Летом 1924-го, приехав навестить родных в Прагу, Набоков сказал матери, что они с Верой обручились. Свадьбу отпраздновали 15 апреля 1925-го. Надо было заплатить за какие-то бумаги. Из ратуши молодожены ушли буквально без гроша в кармане. Обедали у Веры и там оповестили ее семью, что их дочь с этого дня носит другую фамилию.
Это был один из самых счастливых писательских браков за всю историю русской литературы. Они прожили вместе больше пятидесяти лет, а после смерти Набокова его вдова сделала все, чтобы были изданы оставшиеся тексты, подготовлены переводы, и не только на русский, отмечены памятные даты, написана подробнейшая биография Брайена Бойда, для которой ею были предоставлены бесценные материалы. Сын Дмитрий, единственный их ребенок, родился в 1934 году.

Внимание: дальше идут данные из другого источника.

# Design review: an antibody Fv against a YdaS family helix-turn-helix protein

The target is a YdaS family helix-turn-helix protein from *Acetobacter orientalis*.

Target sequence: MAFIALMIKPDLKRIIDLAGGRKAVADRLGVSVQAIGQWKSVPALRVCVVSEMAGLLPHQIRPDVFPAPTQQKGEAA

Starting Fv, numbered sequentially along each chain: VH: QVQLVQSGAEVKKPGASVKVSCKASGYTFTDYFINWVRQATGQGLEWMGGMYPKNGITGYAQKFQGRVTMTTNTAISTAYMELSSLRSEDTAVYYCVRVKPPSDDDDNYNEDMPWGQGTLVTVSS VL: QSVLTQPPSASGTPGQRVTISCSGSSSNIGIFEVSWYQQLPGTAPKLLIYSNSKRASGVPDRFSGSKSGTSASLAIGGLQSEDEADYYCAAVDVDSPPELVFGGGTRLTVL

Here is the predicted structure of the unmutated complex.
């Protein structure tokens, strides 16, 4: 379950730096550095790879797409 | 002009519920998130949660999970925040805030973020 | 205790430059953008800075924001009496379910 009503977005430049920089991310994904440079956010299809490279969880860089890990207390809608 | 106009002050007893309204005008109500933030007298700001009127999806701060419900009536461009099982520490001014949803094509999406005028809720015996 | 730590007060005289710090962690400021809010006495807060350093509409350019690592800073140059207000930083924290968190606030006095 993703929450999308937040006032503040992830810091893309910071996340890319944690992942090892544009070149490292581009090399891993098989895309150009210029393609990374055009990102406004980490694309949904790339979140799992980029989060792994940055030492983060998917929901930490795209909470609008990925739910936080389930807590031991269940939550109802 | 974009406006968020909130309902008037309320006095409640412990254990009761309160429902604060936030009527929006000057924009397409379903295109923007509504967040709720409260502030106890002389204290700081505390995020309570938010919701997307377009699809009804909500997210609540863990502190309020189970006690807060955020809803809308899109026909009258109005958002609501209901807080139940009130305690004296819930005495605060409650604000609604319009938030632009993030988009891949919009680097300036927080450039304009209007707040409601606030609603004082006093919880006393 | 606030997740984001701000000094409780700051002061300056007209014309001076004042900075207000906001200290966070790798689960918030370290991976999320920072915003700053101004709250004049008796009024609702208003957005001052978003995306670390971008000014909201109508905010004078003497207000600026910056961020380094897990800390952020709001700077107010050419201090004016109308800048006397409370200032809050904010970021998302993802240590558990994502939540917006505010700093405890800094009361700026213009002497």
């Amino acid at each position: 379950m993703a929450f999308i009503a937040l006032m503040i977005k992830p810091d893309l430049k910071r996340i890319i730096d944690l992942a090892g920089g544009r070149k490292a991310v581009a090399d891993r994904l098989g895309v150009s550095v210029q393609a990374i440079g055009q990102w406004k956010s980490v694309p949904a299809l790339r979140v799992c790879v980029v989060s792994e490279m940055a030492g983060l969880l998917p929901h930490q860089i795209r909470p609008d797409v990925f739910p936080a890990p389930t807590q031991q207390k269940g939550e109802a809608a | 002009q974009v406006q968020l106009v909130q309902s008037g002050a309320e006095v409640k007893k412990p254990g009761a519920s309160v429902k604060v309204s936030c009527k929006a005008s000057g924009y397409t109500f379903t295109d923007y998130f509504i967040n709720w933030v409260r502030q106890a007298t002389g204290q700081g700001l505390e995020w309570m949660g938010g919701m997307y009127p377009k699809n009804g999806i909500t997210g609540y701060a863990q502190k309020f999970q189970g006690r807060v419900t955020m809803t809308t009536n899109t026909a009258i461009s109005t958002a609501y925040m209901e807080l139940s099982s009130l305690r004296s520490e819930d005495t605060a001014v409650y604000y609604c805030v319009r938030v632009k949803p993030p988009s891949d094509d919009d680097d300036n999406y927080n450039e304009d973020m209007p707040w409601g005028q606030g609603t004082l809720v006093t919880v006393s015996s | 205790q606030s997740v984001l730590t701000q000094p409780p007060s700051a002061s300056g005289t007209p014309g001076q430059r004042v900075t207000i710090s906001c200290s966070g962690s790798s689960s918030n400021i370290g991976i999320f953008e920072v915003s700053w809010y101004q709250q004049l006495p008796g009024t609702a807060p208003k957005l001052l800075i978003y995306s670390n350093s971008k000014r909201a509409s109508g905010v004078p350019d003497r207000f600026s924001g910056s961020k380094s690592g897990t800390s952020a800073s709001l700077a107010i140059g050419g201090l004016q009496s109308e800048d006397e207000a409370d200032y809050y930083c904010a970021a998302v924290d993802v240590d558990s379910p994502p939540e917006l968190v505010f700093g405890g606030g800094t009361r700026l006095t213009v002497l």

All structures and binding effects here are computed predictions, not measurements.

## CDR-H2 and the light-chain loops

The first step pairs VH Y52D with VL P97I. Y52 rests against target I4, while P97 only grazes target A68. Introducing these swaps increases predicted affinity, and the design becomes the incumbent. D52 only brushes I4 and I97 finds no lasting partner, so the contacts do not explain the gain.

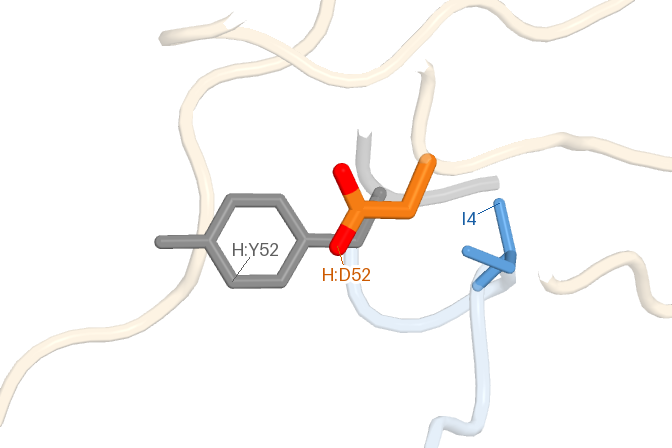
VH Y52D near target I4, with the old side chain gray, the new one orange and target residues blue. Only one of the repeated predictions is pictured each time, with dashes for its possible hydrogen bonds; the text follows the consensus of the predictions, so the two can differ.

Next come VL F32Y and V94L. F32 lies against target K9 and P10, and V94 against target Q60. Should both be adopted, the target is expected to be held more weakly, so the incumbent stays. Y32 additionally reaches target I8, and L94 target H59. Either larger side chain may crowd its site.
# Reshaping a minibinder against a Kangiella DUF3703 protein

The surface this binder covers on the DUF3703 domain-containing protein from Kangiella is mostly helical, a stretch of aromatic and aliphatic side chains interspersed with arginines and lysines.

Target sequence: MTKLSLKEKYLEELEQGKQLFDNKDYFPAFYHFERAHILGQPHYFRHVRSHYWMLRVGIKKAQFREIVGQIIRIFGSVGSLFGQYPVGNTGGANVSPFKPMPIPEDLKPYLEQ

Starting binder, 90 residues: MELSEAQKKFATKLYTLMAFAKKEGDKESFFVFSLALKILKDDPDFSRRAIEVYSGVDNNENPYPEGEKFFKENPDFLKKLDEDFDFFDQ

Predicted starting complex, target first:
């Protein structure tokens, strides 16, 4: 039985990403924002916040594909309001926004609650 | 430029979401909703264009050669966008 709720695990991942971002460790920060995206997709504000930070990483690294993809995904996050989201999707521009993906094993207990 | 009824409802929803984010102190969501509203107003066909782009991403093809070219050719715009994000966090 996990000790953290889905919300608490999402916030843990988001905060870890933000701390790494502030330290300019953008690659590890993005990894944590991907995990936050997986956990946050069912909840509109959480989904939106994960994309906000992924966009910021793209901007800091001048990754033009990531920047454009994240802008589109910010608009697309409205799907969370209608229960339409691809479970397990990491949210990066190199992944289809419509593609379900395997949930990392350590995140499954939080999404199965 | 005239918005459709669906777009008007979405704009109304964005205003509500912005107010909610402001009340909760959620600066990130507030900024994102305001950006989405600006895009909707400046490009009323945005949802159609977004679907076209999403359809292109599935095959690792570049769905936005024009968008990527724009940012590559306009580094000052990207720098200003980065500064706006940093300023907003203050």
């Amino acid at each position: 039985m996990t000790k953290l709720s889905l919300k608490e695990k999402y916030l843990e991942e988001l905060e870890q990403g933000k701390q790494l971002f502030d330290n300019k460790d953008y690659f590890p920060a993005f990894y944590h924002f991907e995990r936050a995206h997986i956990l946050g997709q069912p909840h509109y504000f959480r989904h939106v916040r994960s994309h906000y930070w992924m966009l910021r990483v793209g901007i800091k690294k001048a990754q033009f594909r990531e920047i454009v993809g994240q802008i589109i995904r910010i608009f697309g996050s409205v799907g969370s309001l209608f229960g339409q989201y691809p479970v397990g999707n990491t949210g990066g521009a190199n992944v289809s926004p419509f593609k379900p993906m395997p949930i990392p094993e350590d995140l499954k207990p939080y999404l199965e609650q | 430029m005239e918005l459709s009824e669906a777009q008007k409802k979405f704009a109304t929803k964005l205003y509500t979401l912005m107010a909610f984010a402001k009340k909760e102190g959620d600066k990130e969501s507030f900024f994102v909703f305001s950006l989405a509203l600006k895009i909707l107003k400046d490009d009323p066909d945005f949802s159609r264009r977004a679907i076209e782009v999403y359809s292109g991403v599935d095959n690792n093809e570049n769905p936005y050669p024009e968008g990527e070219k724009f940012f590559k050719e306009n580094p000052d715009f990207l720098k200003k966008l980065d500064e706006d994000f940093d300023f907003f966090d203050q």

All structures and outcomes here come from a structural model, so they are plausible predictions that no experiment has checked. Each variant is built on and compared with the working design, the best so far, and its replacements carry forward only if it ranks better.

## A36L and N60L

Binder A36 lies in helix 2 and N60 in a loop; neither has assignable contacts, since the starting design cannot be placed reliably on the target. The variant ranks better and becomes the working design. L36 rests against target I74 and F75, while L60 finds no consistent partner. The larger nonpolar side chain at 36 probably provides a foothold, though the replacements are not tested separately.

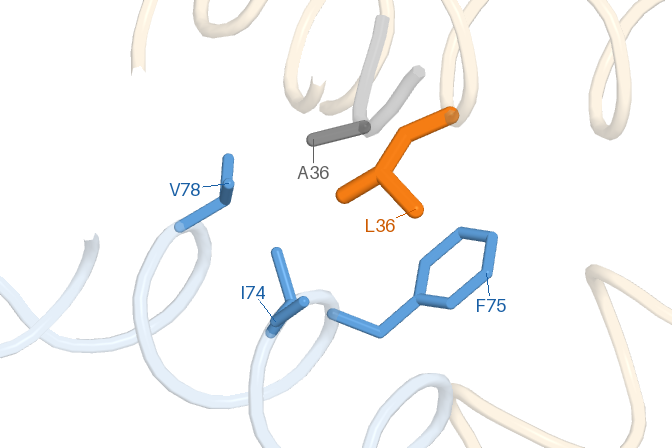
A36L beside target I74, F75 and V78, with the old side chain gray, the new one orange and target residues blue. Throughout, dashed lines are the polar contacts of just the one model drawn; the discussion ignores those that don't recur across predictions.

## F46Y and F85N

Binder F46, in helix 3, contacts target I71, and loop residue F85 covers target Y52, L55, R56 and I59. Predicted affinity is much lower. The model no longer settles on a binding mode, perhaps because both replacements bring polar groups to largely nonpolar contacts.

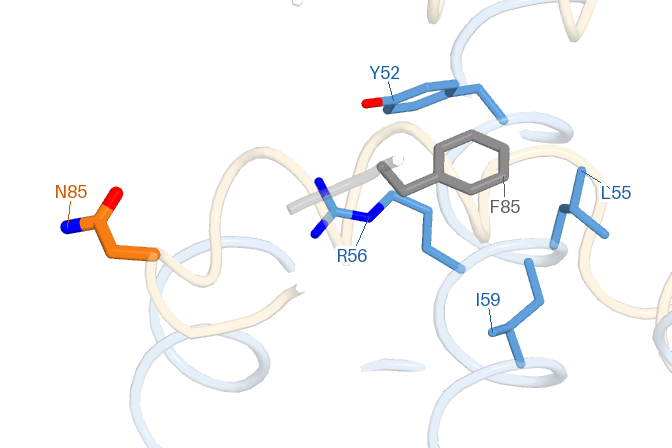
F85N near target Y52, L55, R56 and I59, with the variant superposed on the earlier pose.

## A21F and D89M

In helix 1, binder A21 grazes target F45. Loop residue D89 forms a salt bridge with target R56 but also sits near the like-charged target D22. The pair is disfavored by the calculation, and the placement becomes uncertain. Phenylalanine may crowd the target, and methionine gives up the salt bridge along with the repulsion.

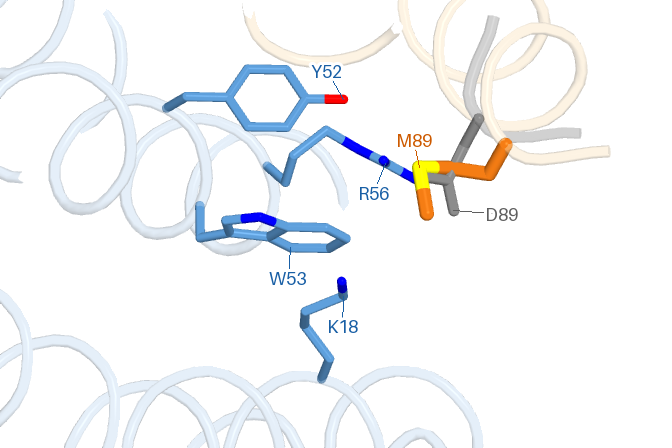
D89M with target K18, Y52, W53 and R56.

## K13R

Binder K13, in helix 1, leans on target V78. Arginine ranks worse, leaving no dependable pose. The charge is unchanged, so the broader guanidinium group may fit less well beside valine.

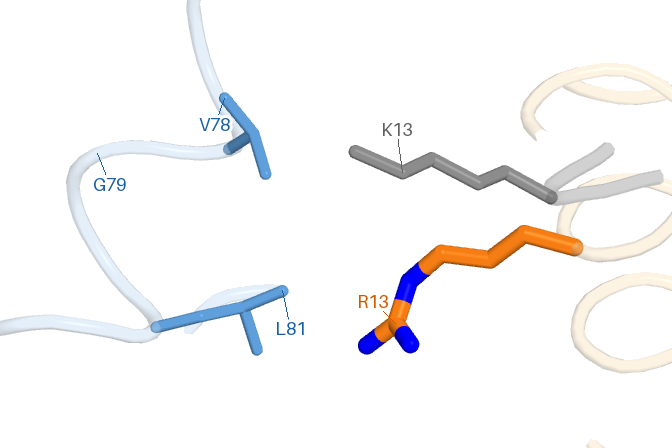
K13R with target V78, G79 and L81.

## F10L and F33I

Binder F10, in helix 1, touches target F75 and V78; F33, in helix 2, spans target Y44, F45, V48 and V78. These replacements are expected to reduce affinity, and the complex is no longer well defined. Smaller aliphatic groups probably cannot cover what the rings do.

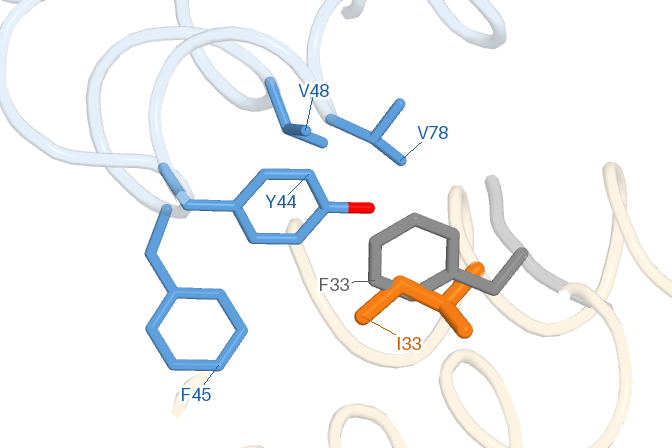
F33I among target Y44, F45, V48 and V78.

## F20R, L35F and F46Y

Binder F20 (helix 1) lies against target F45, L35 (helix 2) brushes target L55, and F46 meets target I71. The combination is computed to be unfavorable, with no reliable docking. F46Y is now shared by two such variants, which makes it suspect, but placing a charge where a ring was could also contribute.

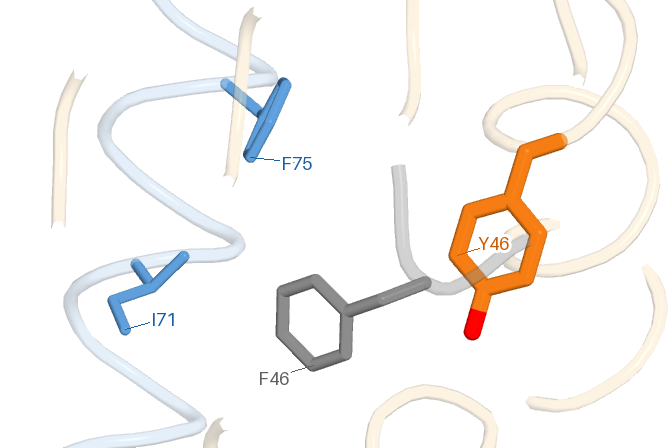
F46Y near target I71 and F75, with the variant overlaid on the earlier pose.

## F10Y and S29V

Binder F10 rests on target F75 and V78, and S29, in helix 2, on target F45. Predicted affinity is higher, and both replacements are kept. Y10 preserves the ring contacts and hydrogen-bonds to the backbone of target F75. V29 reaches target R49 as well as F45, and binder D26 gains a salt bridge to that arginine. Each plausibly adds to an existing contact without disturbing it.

В том стихотворении с эпиграфом из «Незнакомки» и цитатами, соединяющими встречу на берлинском маскараде с образами-мифами Серебряного века, было тайное признание:
Иль в нежности твоей минутной,
в минутном повороте плеч —
переживал я очерк смутный
других — неповторимых — встреч?
Подразумевались, конечно, блоковские встречи, берег очарованный и очарованная даль. Но также те, что были пережиты реально. Рядом с посвящением жене на первой странице «Машеньки» стоит пушкинский эпиграф: «… Воспомня прежнюю любовь…».
О том, что сюжет первого романа Сирина носит целиком автобиографический характер, говорил сам Набоков в предисловии к английскому переводу книги, написанном в 1970-м: «Его Машенька и моя Тамара — сестры-близнецы; тут те же дедовские парковые аллеи; через обе книги протекает та же Оредежь; и подлинная фотография Рождественского дома, каков он теперь… могла бы служить отличной иллюстрацией перрона с колоннами в Воскресенске из романа». Между Львом Ганиным и Набоковым, каким он предстает в «Других берегах», в главах, посвященных ранней юности, вправду существует очевидное сходство. Понятно, что и героиня романа обладает теми же чертами, какими автобиография наделила Тамару. Валентину Шульгину.
Есть, конечно, два-три отступления от биографической хроники, внесены определенные корректировки. Ганин поступает в юнкерское училище — это последние месяцы перед революцией. А в Крыму присоединяется к добровольцам: Набоков только собирался, а вот его герой повоевал и запомнил «стоянки в татарских деревушках… дикую ночную тревогу, когда не знаешь, откуда стрельба и кто бежит вприпрыжку через лужи луны, между черными тенями домишек».